Member of the Ghana Parliament for Atwima-Nwabiagya
- In office 7 January 1997 – 6 January 2005
- Preceded by: Yaw Bampoh
- Succeeded by: Benito Owusu Bio

Personal details
- Party: New Patriotic Party
- Occupation: Politician

= James Edusei Sarkodie =

Ghanaian politician

James Edusei Sarkodie is a Ghanaian politician who served as a member of parliament for the Atwima Nwabiagya constituency from 1997 to 2005.

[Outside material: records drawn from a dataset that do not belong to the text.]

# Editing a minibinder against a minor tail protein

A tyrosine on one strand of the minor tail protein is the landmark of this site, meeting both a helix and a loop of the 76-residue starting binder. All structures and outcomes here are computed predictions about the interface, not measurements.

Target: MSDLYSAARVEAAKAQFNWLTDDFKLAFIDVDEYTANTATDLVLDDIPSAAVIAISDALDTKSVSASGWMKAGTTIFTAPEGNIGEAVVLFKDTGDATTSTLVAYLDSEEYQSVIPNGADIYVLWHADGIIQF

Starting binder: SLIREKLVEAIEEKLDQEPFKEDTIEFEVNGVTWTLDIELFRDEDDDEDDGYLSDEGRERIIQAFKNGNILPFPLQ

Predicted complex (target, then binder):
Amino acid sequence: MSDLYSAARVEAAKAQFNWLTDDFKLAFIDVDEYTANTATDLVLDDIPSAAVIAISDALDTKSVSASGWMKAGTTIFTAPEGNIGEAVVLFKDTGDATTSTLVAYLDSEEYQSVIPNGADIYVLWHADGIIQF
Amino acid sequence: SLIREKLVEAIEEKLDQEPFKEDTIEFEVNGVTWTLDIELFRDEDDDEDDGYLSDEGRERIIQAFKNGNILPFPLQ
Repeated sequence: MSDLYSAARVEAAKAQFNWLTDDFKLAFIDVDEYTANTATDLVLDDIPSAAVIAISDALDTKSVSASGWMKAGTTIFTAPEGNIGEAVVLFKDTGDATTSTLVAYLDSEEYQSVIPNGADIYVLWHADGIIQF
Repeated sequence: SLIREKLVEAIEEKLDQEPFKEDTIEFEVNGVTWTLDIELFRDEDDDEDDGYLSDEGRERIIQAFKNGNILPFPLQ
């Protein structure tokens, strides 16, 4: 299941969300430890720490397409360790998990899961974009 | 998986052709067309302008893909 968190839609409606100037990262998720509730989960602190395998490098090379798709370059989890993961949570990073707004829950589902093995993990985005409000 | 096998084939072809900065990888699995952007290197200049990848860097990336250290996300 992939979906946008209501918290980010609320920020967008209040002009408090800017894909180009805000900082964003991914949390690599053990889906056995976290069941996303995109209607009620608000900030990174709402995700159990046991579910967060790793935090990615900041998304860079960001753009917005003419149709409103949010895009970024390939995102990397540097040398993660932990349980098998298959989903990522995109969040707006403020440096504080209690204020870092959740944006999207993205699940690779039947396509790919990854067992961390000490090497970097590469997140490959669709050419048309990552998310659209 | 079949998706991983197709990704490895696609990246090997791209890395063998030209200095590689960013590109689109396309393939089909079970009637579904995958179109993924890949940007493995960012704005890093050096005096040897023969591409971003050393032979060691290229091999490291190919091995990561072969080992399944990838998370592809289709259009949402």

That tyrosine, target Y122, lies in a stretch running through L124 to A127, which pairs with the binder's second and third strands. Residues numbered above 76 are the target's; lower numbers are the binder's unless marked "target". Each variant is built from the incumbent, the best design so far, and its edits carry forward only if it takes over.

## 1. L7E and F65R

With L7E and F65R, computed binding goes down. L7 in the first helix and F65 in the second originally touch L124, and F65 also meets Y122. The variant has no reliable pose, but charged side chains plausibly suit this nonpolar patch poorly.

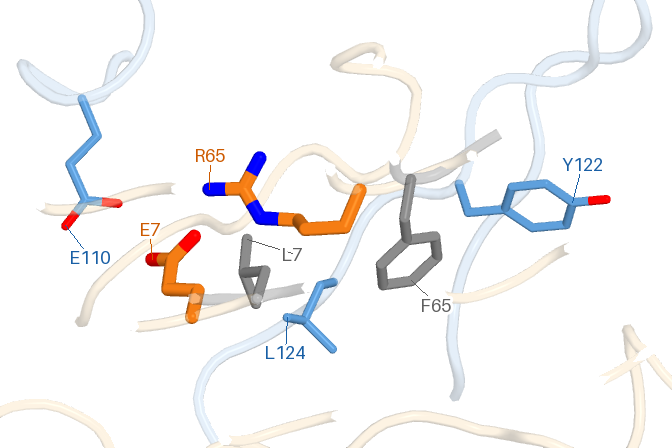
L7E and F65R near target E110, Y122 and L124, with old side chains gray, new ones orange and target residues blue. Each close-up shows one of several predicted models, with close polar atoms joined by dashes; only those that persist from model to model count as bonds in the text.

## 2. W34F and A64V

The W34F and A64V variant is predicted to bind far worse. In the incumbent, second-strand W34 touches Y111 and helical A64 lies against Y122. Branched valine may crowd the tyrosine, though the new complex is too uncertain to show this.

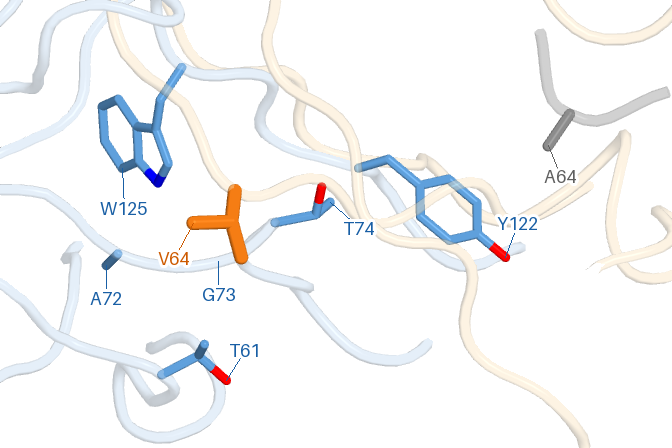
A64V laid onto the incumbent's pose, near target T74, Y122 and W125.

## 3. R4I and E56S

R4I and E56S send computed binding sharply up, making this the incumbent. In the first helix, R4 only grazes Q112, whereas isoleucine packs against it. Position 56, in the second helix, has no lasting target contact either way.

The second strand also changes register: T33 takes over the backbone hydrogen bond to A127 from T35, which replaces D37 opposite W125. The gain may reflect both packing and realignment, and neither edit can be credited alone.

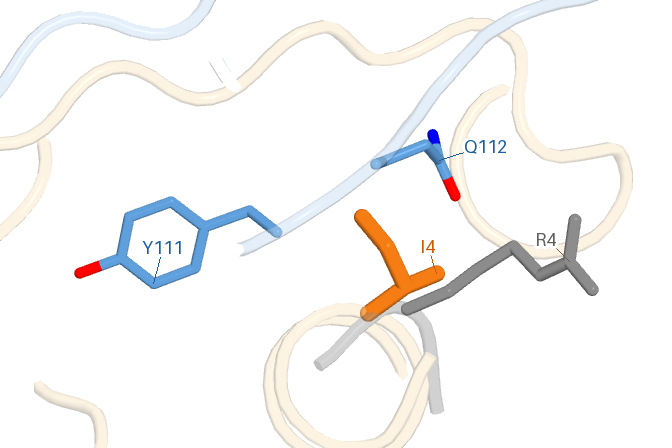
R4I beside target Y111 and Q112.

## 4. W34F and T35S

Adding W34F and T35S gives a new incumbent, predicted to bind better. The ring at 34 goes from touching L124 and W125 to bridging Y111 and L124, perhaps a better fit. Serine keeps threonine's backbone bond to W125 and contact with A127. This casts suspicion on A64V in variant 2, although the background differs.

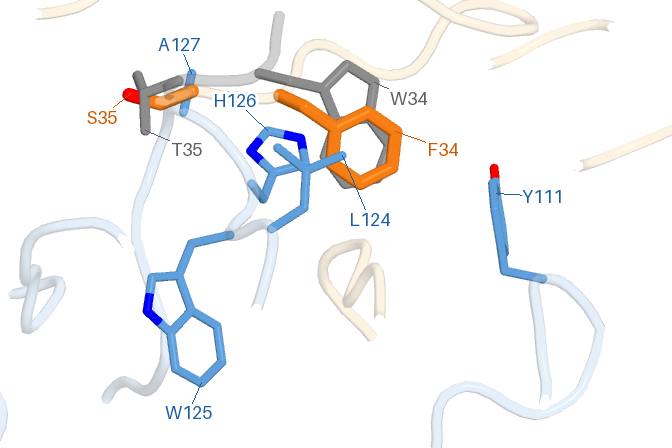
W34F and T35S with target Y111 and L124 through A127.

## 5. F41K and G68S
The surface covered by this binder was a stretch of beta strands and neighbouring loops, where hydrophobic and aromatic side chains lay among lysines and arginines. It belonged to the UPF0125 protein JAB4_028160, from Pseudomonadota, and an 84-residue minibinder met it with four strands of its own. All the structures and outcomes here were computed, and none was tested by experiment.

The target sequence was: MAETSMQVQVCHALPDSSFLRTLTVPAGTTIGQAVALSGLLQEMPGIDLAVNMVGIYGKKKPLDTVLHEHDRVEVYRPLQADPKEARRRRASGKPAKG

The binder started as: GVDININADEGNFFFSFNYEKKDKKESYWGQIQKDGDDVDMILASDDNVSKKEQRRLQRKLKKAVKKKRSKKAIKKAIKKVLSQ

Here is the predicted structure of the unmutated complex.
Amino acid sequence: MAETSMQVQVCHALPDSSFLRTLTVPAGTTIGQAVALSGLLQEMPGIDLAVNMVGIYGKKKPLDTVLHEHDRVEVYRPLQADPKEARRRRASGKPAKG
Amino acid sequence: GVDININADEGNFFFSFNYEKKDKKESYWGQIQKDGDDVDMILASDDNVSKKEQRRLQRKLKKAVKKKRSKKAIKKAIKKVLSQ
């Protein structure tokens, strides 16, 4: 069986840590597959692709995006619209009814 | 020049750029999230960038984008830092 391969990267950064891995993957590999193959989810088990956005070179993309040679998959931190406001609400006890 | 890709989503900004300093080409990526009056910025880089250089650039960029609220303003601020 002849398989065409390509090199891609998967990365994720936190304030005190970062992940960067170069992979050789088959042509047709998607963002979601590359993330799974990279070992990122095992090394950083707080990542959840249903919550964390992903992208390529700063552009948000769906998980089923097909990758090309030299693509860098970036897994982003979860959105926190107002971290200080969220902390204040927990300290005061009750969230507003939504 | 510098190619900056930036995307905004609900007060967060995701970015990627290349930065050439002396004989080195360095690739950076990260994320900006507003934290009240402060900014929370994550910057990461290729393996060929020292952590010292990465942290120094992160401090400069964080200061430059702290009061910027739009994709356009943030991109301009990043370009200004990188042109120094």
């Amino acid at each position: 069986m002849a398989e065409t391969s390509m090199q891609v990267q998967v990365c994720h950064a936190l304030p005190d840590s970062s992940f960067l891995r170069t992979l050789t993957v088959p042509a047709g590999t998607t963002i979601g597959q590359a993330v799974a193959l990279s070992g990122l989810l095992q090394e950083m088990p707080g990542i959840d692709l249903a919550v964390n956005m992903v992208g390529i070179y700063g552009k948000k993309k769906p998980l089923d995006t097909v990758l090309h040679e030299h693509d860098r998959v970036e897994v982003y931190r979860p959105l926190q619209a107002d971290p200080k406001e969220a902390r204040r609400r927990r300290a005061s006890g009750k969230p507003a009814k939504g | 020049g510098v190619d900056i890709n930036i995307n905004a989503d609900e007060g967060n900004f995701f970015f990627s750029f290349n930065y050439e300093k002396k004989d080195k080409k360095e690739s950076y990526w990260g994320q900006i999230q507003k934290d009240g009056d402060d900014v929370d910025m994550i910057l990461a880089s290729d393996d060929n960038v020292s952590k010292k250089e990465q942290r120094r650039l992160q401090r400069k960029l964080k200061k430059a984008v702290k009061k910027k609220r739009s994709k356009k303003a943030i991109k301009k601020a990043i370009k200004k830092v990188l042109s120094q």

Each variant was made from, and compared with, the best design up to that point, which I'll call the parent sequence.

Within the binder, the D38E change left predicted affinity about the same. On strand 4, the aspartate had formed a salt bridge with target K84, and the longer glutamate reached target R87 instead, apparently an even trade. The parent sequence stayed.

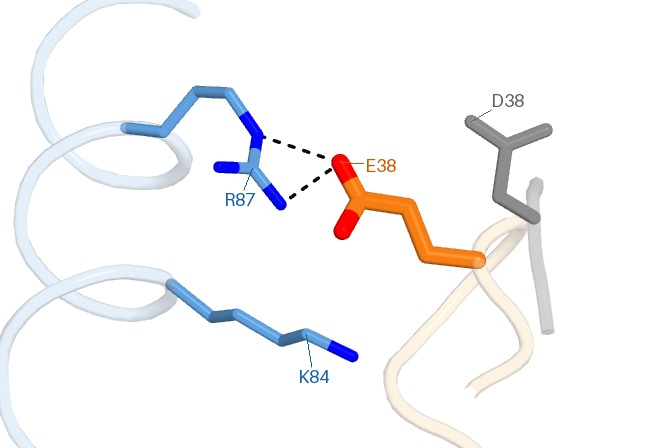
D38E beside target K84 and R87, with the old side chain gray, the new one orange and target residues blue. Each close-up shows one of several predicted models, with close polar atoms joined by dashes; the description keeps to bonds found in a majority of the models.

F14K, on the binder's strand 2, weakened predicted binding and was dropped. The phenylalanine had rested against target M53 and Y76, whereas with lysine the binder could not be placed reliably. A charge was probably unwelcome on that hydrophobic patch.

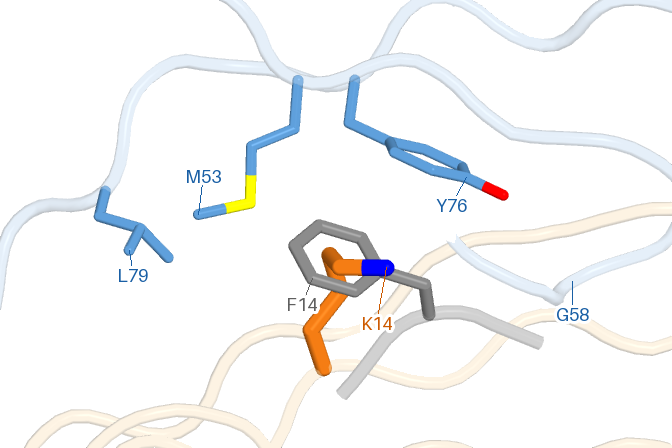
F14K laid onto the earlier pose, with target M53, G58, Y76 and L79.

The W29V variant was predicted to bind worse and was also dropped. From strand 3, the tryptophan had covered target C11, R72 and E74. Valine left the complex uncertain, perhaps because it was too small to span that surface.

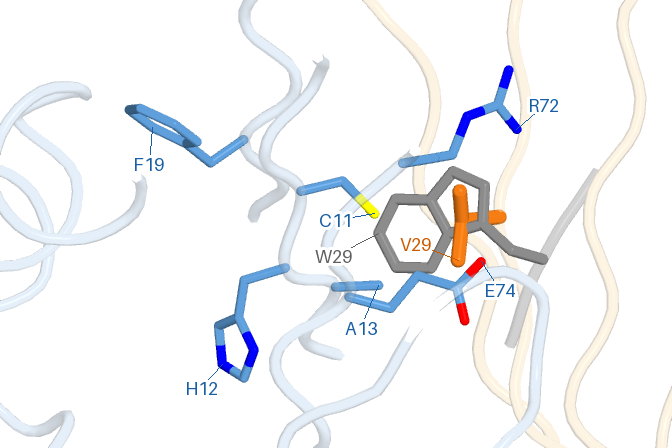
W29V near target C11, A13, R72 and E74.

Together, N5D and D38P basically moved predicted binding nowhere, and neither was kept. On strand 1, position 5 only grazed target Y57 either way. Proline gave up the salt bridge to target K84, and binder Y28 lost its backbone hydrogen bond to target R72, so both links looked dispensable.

== Early life and education ==
Edusei was born in Atwima in the Ashanti Region of Ghana.

== Politics ==
Edusei was first elected into parliament on the ticket of the New Patriotic Party during the December 1996 Ghanaian General Elections representing the Atwima Mponua constituency in the Ashanti Region of Ghana. He polled 31,088 votes out of the 42,146 representing 61.90%. During the 2000 General Election, he polled 38,959 votes out of the 48,153 valid votes cast representing 80.90%. He was defeated by Benito Owusu Bio in the 2004 parliamentary primaries.

== Elections ==
In 2000, Sarkodie won the general elections as the member of parliament for the Atwima Mponua constituency of the Ashanti Region of Ghana. He won on the ticket of the New Patriotic Party. His constituency was a part of the 31 parliamentary seats out of 33 seats won by the New Patriotic Party in that election for the Ashanti Region. The New Patriotic Party won a majority total of 100 parliamentary seats out of 200 seats. He was elected with 38,959 votes out of 48,947 total valid votes cast. This was equivalent to 80.9% of the total valid votes cast. He was elected over Baffour Osei Wusu of the National Democratic Congress, Alex Addo Kuffour of the People's National Convention, Yaw Boateng of the National Reformed Party and D.D. Boateng of the Convention People's Party. These won 7,880, 683, 336 and 295 votes out of the total valid votes cast respectively. These were equivalent to 16.4%, 1.4%, 0.7% and 0.6% respectively of total valid votes cast.

== Career ==
Edusei was a Parliamentarian from 2001 to 2005 for the Atwima Mponua Constituency.